» **Exercise aim**
Repeat, please, only the lines from the top of the data down to the line with "Folding the sequences"; include both of those lines.

» **Dataset records**
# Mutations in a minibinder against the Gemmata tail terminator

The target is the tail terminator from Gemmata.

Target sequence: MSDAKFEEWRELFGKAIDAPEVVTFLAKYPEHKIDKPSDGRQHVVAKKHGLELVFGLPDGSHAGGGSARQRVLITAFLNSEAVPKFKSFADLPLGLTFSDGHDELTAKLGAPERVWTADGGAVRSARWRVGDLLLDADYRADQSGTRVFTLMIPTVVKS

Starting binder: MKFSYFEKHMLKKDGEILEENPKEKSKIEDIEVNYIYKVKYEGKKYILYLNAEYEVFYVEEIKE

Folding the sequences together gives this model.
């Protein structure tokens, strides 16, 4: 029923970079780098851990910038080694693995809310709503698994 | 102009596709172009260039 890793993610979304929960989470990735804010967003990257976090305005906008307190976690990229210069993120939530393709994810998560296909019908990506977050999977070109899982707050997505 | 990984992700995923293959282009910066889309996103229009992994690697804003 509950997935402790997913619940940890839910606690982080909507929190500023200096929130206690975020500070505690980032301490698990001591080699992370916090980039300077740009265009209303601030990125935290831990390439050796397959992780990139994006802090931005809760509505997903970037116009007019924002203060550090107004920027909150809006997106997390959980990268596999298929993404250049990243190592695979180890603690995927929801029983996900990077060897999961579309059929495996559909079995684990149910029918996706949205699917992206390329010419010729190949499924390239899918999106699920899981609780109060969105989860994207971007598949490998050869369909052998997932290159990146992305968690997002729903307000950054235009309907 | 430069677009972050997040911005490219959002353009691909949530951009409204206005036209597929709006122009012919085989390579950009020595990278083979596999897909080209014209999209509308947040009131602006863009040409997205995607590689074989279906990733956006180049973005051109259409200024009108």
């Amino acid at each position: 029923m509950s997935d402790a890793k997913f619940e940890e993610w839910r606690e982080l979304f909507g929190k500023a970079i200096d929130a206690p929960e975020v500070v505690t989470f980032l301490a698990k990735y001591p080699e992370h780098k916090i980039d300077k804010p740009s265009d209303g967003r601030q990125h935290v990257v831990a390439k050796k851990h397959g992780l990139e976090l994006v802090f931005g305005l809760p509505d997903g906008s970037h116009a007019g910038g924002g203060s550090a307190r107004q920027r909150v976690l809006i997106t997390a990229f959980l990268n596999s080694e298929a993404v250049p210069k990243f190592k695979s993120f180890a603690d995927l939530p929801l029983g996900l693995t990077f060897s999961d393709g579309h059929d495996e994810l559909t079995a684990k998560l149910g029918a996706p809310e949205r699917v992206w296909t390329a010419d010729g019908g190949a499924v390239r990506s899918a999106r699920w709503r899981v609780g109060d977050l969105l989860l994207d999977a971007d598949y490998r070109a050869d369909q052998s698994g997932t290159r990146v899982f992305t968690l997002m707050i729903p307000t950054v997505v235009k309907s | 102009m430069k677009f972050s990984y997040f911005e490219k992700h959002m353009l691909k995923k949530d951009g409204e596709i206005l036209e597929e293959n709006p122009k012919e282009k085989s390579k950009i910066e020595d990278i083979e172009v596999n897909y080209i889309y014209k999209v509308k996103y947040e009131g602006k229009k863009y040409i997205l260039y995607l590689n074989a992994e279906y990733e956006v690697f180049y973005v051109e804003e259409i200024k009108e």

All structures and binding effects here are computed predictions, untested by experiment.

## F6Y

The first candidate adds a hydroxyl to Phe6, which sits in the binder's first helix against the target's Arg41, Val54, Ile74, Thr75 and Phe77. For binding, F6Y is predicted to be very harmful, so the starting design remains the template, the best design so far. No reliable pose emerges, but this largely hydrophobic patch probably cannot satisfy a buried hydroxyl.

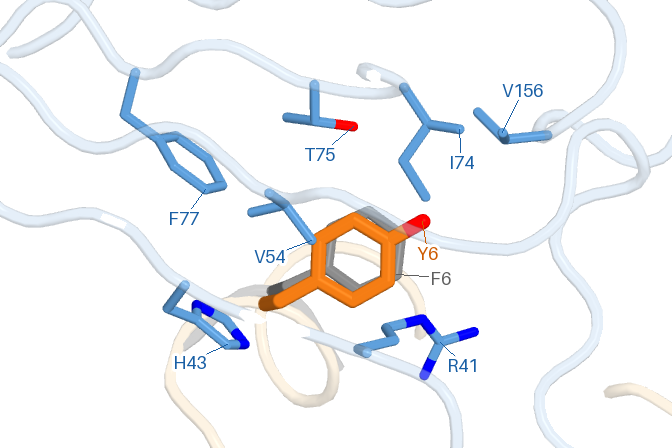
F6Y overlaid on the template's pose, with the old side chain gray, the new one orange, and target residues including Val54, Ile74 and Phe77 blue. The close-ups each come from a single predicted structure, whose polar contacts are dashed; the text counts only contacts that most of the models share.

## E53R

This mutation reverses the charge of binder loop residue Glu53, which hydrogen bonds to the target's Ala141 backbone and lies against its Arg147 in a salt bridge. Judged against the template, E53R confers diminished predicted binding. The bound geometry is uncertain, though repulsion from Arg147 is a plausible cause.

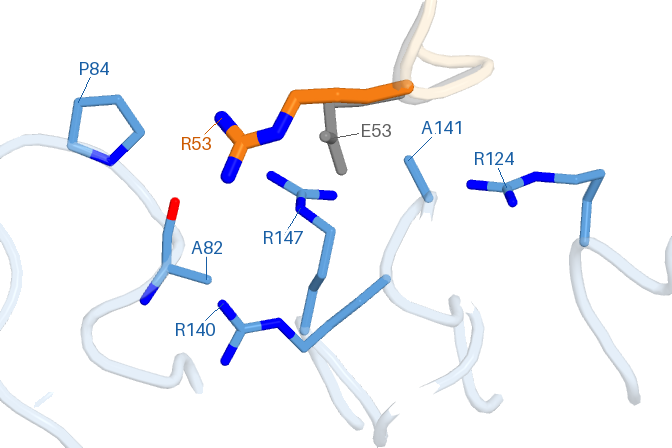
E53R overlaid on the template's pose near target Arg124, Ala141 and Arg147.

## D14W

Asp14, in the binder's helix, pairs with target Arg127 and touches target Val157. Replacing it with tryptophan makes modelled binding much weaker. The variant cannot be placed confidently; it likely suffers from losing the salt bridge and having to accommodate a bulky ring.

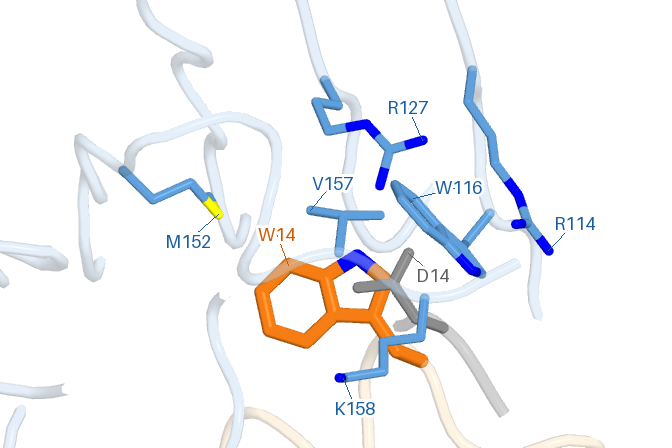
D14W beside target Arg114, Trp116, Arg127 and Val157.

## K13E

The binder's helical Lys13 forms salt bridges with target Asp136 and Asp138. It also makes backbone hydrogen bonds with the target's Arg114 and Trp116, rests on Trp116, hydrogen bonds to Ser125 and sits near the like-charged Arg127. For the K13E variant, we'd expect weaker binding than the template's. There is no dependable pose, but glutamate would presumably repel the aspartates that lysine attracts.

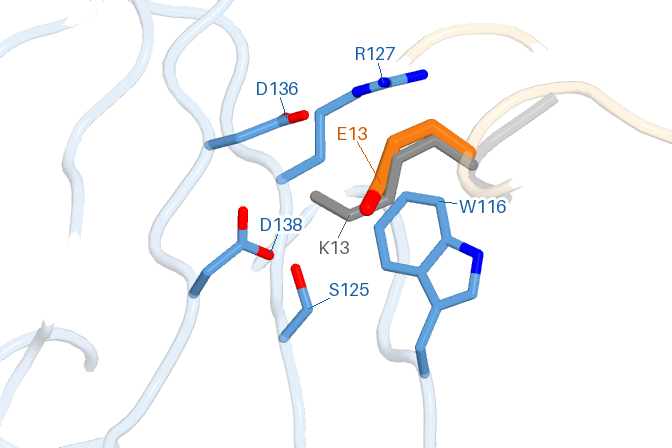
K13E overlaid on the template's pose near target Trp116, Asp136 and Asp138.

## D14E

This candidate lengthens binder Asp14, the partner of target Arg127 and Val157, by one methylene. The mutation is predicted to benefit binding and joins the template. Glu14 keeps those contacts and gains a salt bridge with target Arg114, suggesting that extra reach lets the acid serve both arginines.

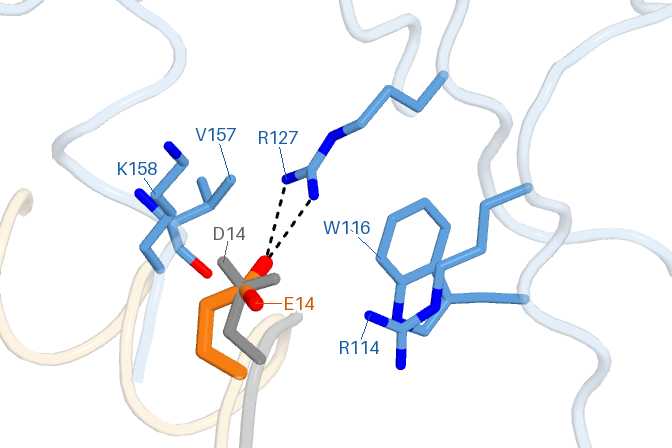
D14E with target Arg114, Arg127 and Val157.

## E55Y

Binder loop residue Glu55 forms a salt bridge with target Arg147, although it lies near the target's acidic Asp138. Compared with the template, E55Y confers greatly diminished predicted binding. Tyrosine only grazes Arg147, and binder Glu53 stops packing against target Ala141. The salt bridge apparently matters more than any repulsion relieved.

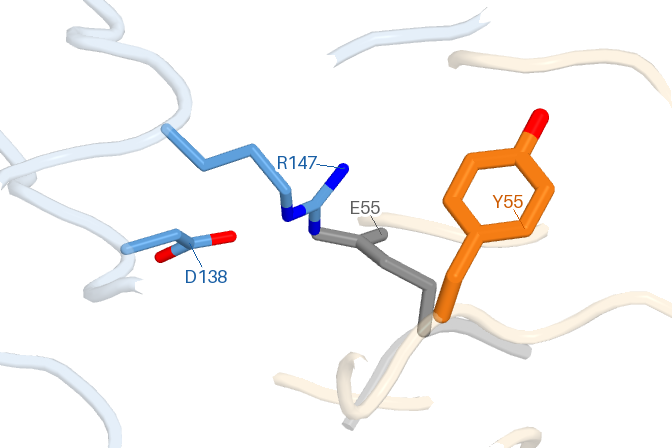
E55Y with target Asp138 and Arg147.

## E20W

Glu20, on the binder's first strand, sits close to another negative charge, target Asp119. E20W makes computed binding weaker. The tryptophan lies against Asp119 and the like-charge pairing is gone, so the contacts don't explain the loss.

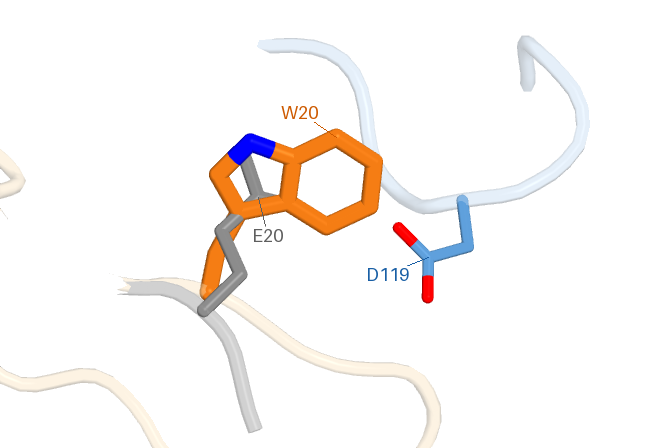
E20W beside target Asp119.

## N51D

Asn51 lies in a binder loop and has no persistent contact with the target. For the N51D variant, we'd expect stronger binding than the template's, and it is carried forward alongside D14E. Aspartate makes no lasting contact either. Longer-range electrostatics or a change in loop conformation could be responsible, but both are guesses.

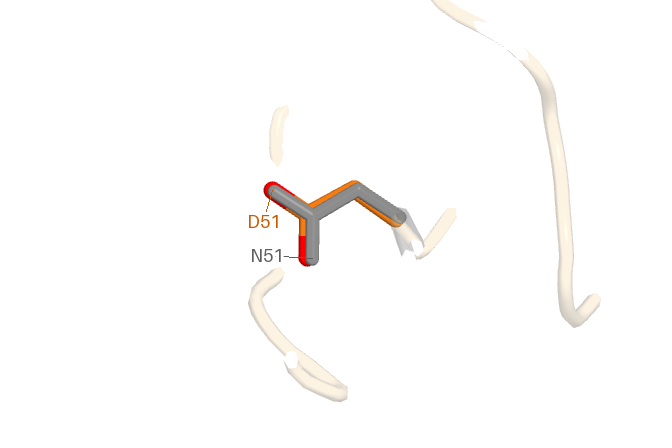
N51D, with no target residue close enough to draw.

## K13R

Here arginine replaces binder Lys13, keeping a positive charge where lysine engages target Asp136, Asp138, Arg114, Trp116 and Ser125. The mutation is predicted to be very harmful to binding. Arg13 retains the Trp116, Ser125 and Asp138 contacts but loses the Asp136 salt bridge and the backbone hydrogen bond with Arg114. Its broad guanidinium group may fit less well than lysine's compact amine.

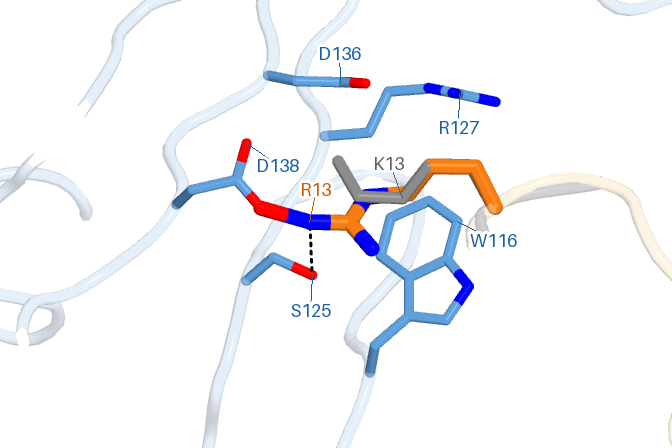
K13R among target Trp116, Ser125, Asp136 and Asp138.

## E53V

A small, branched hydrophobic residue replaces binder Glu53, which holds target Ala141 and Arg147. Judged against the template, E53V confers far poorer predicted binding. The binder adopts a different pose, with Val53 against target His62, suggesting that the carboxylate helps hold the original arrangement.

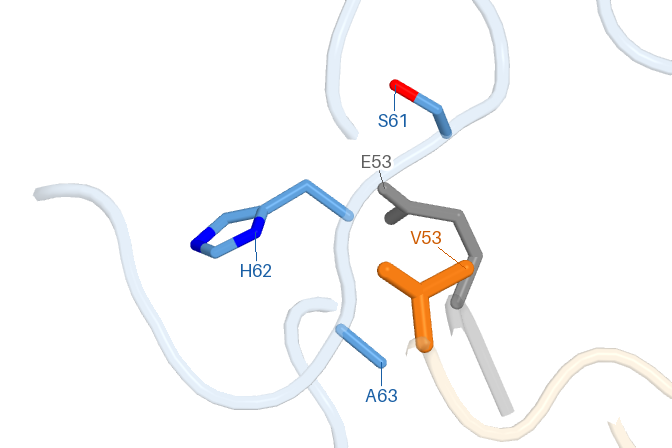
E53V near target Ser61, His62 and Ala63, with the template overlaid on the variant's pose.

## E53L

» **Answer to this problem**
# Mutations in a minibinder against the Gemmata tail terminator

The target is the tail terminator from Gemmata.

Target sequence: MSDAKFEEWRELFGKAIDAPEVVTFLAKYPEHKIDKPSDGRQHVVAKKHGLELVFGLPDGSHAGGGSARQRVLITAFLNSEAVPKFKSFADLPLGLTFSDGHDELTAKLGAPERVWTADGGAVRSARWRVGDLLLDADYRADQSGTRVFTLMIPTVVKS

Starting binder: MKFSYFEKHMLKKDGEILEENPKEKSKIEDIEVNYIYKVKYEGKKYILYLNAEYEVFYVEEIKE

Folding the sequences together gives this model.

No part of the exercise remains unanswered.